Two-loop renormalization-group analysis of the Burgers–Kardar-Parisi-Zhang equation

A systematic analysis of the Burgers–Kardar-Parisi-Zhang equation in d+1 dimensions by dynamic renormalization-group theory is described. The fixed points and exponents are calculated to two-loop order. We use the dimensional regularization scheme, carefully keeping the full d dependence originating from the angular parts of the loop integrals. For dimensions less than ${\mathit{d}}_{\mathit{c}}$=2 we find a strong-coupling fixed point, which diverges at d=2, indicating that there is nonperturbative strong-coupling behavior for all d≥2. At d=1 our method yields the identical fixed point as in the one-loop approximation, and the two-loop contributions to the scaling functions are nonsingular. For d>2 dimensions, there is no finite strong-coupling fixed point.
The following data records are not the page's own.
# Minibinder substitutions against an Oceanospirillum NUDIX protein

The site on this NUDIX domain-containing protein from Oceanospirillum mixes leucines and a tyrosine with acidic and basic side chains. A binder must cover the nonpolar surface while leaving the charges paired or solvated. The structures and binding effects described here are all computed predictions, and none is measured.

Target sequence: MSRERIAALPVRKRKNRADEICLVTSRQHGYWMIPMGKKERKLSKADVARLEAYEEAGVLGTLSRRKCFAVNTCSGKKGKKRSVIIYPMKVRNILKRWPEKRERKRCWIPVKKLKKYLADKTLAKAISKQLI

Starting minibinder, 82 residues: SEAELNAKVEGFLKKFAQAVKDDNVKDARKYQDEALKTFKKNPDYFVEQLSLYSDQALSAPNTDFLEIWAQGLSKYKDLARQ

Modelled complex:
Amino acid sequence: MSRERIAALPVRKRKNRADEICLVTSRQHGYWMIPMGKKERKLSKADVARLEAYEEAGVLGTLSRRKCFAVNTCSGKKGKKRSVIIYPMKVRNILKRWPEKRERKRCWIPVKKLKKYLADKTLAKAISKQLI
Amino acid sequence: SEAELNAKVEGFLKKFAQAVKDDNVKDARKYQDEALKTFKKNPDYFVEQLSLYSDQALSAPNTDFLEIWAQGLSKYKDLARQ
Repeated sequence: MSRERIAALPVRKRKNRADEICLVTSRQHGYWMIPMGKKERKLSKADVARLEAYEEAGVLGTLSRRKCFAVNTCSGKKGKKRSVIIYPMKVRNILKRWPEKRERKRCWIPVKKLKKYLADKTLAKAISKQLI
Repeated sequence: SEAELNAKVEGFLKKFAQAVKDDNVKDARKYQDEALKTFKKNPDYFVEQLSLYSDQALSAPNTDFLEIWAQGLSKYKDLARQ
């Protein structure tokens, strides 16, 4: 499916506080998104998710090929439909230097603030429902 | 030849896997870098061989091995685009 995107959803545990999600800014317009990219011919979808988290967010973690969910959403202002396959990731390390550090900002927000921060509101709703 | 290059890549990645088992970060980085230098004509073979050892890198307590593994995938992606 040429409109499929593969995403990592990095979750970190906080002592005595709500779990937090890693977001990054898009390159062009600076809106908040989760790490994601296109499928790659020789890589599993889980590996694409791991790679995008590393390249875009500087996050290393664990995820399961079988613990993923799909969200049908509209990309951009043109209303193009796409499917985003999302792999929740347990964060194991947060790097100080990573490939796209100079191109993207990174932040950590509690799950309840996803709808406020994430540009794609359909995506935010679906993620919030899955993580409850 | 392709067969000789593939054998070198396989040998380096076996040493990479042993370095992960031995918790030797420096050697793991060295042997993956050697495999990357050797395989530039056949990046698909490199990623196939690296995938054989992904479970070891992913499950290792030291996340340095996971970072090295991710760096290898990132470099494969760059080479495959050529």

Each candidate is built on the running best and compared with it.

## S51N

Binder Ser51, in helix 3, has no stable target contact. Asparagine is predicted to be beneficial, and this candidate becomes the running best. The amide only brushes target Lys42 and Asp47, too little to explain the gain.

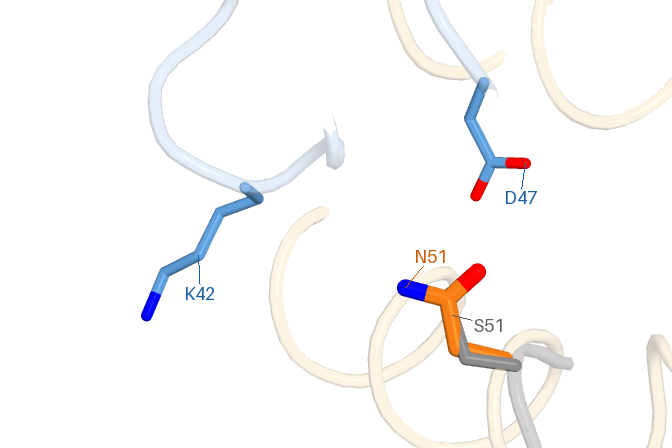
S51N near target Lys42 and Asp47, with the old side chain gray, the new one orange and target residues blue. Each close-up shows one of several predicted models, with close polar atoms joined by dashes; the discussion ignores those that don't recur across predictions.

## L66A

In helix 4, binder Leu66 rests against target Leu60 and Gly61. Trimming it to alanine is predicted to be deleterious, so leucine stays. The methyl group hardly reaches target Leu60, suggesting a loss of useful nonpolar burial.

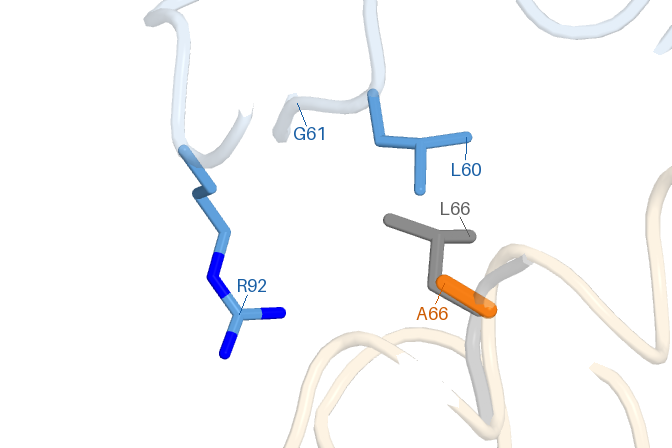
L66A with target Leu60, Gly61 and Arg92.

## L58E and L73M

In the framework of a 2+ε expansion, we find the dynamic exponent corresponding to the unstable fixed point, which described the nonequilibrium roughening transition, to be z=2+O(${\mathrm{\epsilon }}^3$), in agreement with a recent scaling argument by Doty and Kosterlitz [Phys. Rev. Lett. 69, 1979 (1992)]. Similarly, our result for the correlation length exponent at the transition is 1/ν=ε+O(${\mathrm{\epsilon }}^3$). For the smooth phase, some aspects of the crossover from Gaussian to critical behavior are discussed.